What? Feeding America wanted to educate the U.S. on the uptick in childhood hunger between school years.

So what? The nonprofit worked with the Ad Council and Facebook Creative Shop to raise awareness with an ice cream truck that visited U.S. cities and could be followed on social media.

Now what? Marketers can combine physical and digital assets to pull in audiences both in person and online.

​Feeding America teamed up with the Ad Council and Facebook Creative Shop to send an ice cream truckacross the country to raise awareness of summertime childhood hunger


Summertime for kids is celebratory. Vacation from school means more time for popsicles, hot dogs and other summer treats—but not for all. Twenty-two million children receive free or reduced-price meals through the National School Lunch Program during the school year, but in the summer that number drops to fewer than 4 million.

Feeding America went on a mission to highlight this 18 million-child gap.

“Very few people have any real awareness of how many kids go hungry every summer,” says Catherine Davis, chief marketing and communications officer at Feeding America. The nonprofit partnered with the Ad Council, with help from Facebook Creative Shop, to create a mobile awareness campaign in the summer of 2017.


The “Hungry to Help” campaign was anchored by an ice cream truck, one of the most symbolic signs of summer for American children. The outside of the truck was painted with statistics about child hunger. Instead of serving ice cream, it distributed family action plans to raise awareness of hunger in the summer. The truck visited seven cities and traveled more than 3,800 miles.

The truck started in New York City, then passed through Cleveland, Chicago, St. Louis, Denver, Las Vegas and Los Angeles. Its Facebook page chronicled the journey with updates from the road and an inside peek at local food banks in each city.

“Being able to livestream is one of the key features of Facebook that is particularly appealing to us,” Davis says. “It gave us the opportunity to focus on this from a national perspective but also from a local perspective. The livestreams reflected the personalities of the food banks.”

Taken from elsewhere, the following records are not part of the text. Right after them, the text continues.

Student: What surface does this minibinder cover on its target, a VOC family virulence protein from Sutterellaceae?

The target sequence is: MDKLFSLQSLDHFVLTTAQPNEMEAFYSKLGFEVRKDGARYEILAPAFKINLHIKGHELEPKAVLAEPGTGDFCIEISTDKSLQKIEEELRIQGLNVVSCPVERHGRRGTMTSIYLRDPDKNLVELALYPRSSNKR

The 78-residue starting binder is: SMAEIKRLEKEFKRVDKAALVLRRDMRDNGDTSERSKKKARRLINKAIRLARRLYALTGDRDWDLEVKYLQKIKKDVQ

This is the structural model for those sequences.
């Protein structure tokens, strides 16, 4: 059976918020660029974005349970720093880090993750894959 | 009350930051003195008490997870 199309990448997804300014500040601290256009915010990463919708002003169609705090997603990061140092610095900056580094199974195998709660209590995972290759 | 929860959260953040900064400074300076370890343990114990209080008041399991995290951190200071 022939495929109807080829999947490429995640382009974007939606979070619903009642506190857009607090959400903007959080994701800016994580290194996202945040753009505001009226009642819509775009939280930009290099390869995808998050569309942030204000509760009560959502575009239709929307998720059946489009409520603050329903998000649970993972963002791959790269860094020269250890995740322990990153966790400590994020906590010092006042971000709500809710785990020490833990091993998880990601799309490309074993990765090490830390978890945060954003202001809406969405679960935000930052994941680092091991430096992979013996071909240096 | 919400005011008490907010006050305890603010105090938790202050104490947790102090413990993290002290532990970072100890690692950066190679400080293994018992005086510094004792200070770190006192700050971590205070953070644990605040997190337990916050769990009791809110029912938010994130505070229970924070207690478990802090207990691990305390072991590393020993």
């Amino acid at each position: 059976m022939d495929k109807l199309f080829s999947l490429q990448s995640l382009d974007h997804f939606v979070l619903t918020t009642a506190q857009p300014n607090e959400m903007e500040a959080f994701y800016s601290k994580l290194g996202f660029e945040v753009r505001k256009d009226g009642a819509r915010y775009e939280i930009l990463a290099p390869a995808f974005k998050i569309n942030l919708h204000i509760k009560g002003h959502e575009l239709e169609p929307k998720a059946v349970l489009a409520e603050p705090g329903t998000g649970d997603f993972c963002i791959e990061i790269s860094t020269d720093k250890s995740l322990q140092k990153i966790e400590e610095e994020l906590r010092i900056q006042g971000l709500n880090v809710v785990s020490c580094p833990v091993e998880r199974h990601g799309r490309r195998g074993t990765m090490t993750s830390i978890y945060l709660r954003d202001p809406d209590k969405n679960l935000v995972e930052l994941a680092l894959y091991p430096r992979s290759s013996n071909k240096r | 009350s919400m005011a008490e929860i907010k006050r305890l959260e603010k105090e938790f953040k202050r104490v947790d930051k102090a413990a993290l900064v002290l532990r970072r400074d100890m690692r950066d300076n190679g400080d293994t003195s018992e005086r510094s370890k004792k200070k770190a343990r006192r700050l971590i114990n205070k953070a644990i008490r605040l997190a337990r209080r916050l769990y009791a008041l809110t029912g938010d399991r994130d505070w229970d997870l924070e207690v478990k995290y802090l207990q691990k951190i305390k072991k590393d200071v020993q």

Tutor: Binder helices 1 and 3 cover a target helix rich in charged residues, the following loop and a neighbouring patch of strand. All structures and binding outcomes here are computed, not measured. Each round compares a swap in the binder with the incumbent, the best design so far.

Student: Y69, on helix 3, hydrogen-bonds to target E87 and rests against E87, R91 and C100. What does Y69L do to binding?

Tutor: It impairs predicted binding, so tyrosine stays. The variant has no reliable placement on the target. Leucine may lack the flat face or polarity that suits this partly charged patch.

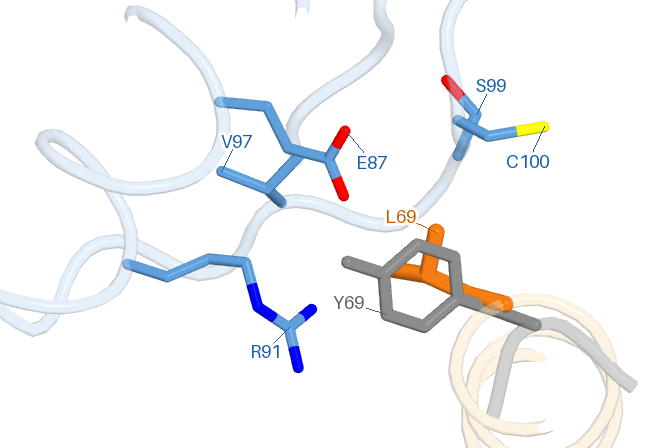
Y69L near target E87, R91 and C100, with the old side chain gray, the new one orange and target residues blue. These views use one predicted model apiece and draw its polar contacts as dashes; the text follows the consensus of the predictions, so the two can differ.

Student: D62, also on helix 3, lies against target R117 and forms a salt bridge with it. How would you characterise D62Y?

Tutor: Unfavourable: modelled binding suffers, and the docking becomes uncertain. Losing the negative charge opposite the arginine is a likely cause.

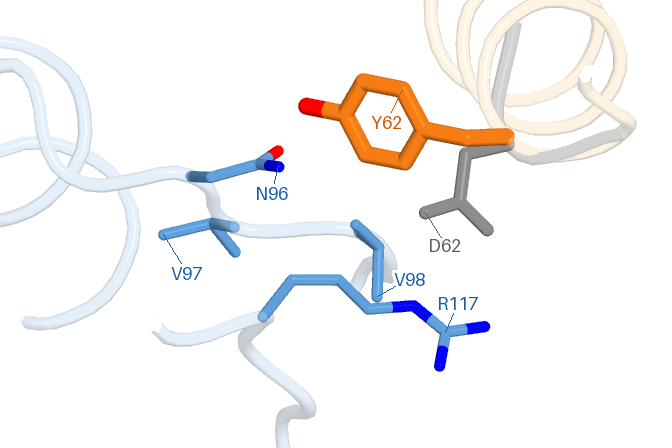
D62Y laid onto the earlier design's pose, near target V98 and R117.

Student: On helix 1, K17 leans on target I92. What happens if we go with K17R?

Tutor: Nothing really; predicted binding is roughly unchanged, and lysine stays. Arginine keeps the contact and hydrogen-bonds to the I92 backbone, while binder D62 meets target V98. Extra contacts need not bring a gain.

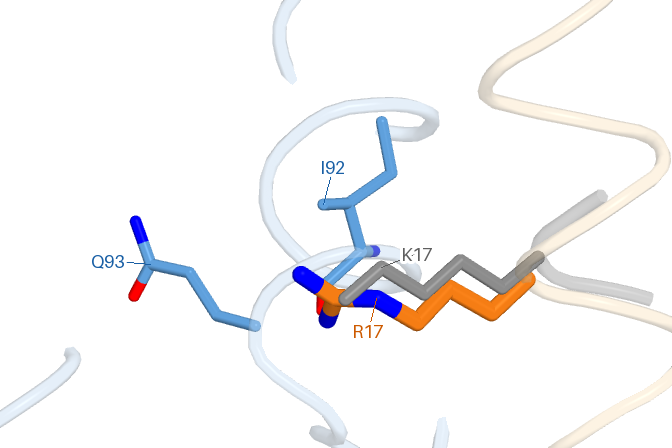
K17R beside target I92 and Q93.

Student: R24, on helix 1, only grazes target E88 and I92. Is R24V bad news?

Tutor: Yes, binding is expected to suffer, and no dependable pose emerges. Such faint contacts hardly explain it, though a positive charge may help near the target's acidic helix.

The videos showed volunteers and leaders giving tours of their respective facilities. Las Vegas’ Three Square Food Bank featured a young volunteer playing bagpipes for the camera, and a few celebrities—Leighton Meester, Adam Brody and Tiffani Thiessen—appeared at the Los Angeles Regional Food Bank.

Feeding America engaged with the audience during each of the videos, answering questions about how to connect with local food banks and providing national and local hunger statistics.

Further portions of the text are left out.